The numbers are moving in the right direction
Despite the pain, there are signs the medicine is working. Estée Lauder raised its profit outlook for the remainder of the fiscal year, guiding for adjusted earnings per share in the range of $2.35 to $2.45, above analyst estimates and a notable step up from the $2.05 to $2.25 range it had guided for in February. Organic net sales growth is expected to come in at 3 per cent, the company said, at the high end of the range it set out in February.

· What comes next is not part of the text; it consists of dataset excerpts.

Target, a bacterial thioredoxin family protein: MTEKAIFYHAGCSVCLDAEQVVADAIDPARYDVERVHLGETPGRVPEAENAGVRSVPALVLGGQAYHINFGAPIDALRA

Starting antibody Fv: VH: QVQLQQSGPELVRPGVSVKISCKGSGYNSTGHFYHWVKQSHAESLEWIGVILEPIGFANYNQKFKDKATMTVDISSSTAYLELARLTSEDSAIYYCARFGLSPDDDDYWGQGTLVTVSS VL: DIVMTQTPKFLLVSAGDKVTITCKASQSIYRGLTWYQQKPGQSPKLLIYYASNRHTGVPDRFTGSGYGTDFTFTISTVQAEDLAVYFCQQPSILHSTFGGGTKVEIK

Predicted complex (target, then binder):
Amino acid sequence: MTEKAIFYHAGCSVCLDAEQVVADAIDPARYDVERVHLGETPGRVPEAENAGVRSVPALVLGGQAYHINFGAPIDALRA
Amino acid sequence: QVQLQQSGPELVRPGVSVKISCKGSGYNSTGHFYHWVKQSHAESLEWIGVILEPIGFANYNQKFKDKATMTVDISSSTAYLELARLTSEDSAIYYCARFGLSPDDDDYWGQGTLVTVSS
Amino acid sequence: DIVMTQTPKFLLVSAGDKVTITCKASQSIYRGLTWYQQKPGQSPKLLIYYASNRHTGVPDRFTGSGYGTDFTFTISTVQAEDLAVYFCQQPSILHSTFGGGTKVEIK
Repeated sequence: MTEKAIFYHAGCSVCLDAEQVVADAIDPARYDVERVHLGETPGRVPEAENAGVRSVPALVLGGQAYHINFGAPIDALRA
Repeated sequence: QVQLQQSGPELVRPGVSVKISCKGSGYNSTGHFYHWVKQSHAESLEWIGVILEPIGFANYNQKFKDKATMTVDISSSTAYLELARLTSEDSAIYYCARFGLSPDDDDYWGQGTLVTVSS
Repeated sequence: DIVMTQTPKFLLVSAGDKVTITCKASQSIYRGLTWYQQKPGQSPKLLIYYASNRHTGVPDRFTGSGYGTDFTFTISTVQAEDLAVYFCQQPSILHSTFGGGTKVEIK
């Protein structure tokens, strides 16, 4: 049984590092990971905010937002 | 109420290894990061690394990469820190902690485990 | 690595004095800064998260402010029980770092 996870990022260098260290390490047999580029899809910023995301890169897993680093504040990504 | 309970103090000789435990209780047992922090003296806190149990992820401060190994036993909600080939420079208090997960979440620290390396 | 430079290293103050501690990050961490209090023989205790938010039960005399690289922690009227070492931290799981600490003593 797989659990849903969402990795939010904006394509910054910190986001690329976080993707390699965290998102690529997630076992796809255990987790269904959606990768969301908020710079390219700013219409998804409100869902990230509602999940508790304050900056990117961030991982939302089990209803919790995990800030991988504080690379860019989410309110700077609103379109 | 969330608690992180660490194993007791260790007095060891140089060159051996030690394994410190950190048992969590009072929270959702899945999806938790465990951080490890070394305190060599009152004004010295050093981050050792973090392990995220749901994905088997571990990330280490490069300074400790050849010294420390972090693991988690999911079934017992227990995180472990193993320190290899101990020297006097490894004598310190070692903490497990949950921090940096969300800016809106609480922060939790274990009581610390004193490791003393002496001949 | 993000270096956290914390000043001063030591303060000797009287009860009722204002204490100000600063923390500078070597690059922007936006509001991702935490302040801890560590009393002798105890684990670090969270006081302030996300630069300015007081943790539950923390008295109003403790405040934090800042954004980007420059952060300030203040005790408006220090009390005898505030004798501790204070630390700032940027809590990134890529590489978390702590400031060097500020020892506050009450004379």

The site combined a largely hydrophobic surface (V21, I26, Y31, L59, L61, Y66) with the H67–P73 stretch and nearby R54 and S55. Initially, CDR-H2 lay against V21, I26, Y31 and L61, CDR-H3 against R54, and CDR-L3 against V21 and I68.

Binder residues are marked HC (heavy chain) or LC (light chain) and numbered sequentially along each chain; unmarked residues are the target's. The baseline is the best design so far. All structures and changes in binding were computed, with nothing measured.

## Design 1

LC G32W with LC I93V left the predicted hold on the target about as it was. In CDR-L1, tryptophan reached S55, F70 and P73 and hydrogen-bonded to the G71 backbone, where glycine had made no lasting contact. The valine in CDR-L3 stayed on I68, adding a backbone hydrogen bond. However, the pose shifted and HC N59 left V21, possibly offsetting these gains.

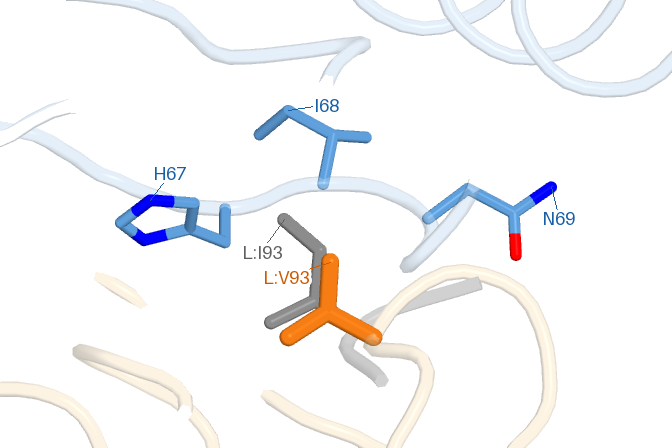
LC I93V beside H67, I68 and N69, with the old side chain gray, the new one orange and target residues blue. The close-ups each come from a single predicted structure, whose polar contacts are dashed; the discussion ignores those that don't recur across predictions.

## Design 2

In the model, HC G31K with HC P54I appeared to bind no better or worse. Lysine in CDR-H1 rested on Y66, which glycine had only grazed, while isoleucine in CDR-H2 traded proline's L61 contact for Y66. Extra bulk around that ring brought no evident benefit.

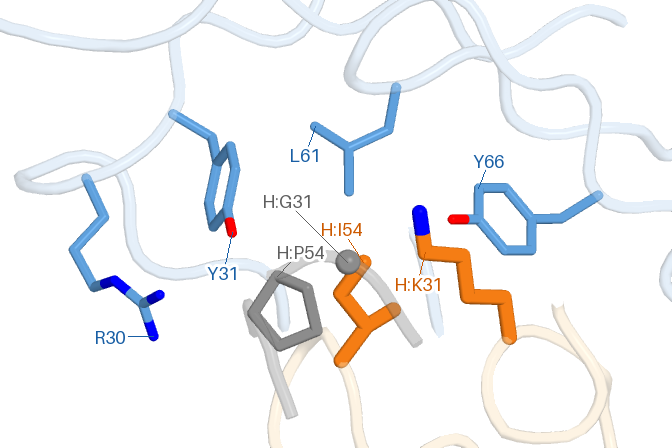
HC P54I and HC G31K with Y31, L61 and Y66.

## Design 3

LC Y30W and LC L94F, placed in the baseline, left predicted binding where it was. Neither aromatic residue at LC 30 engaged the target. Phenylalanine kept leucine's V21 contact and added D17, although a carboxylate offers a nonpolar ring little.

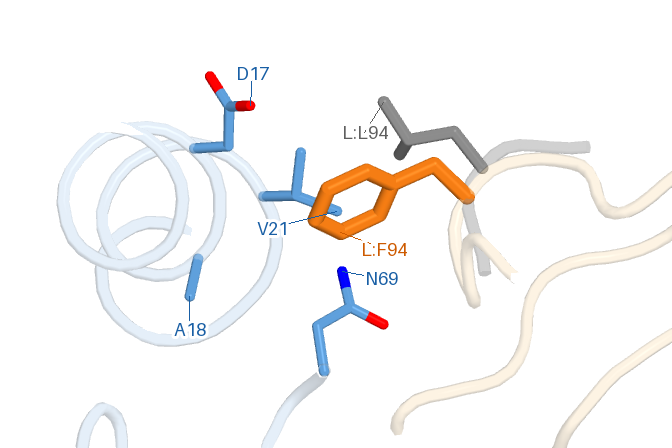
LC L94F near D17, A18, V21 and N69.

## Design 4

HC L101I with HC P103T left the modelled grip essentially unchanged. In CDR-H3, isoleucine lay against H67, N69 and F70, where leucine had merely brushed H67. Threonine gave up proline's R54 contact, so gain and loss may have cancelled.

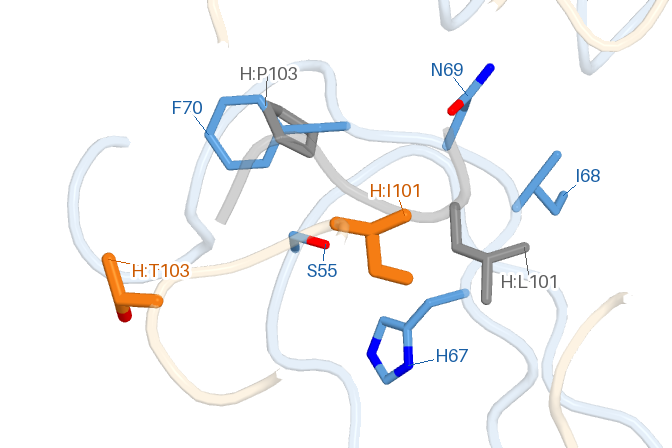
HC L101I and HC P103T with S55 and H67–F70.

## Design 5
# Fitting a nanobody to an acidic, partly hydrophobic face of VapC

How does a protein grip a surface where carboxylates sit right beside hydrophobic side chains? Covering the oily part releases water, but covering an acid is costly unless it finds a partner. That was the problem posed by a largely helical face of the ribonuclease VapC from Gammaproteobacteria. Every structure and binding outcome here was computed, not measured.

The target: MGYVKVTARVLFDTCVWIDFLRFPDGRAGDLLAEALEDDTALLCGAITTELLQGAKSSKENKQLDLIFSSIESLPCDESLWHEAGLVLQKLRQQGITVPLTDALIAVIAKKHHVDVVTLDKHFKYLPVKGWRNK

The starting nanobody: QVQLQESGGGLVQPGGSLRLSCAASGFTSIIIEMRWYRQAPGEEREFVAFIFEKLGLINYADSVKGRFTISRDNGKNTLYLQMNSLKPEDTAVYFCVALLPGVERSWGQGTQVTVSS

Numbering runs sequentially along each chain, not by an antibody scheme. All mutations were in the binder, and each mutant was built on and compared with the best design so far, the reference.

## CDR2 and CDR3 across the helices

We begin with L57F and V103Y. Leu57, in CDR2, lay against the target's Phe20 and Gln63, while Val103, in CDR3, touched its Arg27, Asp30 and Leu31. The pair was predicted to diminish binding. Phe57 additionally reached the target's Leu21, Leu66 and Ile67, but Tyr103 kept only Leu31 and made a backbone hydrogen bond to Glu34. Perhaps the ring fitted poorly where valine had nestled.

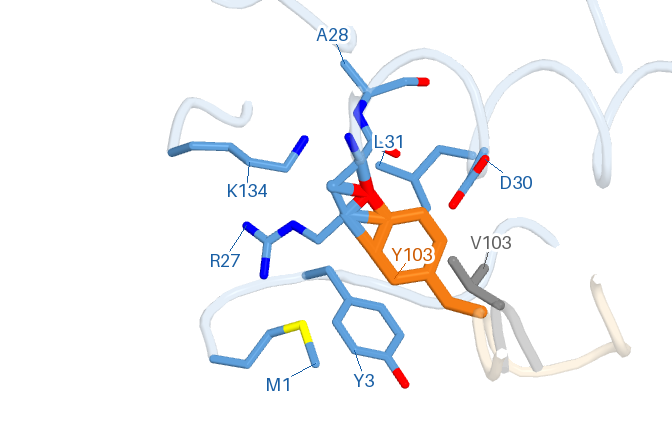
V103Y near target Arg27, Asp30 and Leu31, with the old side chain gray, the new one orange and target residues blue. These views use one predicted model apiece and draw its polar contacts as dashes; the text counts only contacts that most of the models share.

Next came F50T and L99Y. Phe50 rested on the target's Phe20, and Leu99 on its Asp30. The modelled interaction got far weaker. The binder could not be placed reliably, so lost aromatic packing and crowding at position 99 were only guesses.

The share price tells a mixed story. After De La Faverie took charge, the stock surged nearly 60 per cent, buoyed by investor optimism that a longtime company insider could finally arrest the decline. But 2026 has been rougher: the shares have fallen 27 per cent this year, weighed down by disappointing February results and the overhang of unresolved merger talks with Spanish beauty giant Puig Brands SA. The company gave no additional details about those discussions on Friday, leaving the market to guess.
Silence on Puig
The proposed tie-up with Puig remains the most consequential unknown hanging over Estée Lauder. A deal with the Barcelona-based group, which owns brands including Carolina Herrera and Rabanne, would reshape the global luxury beauty landscape. But with nothing new to say and a turnaround still very much in progress, De La Faverie is asking investors to trust the process.
Three years of sales declines, 10,000 job cuts, and a merger that may or may not happen. At Estée Lauder, the overhaul has barely started.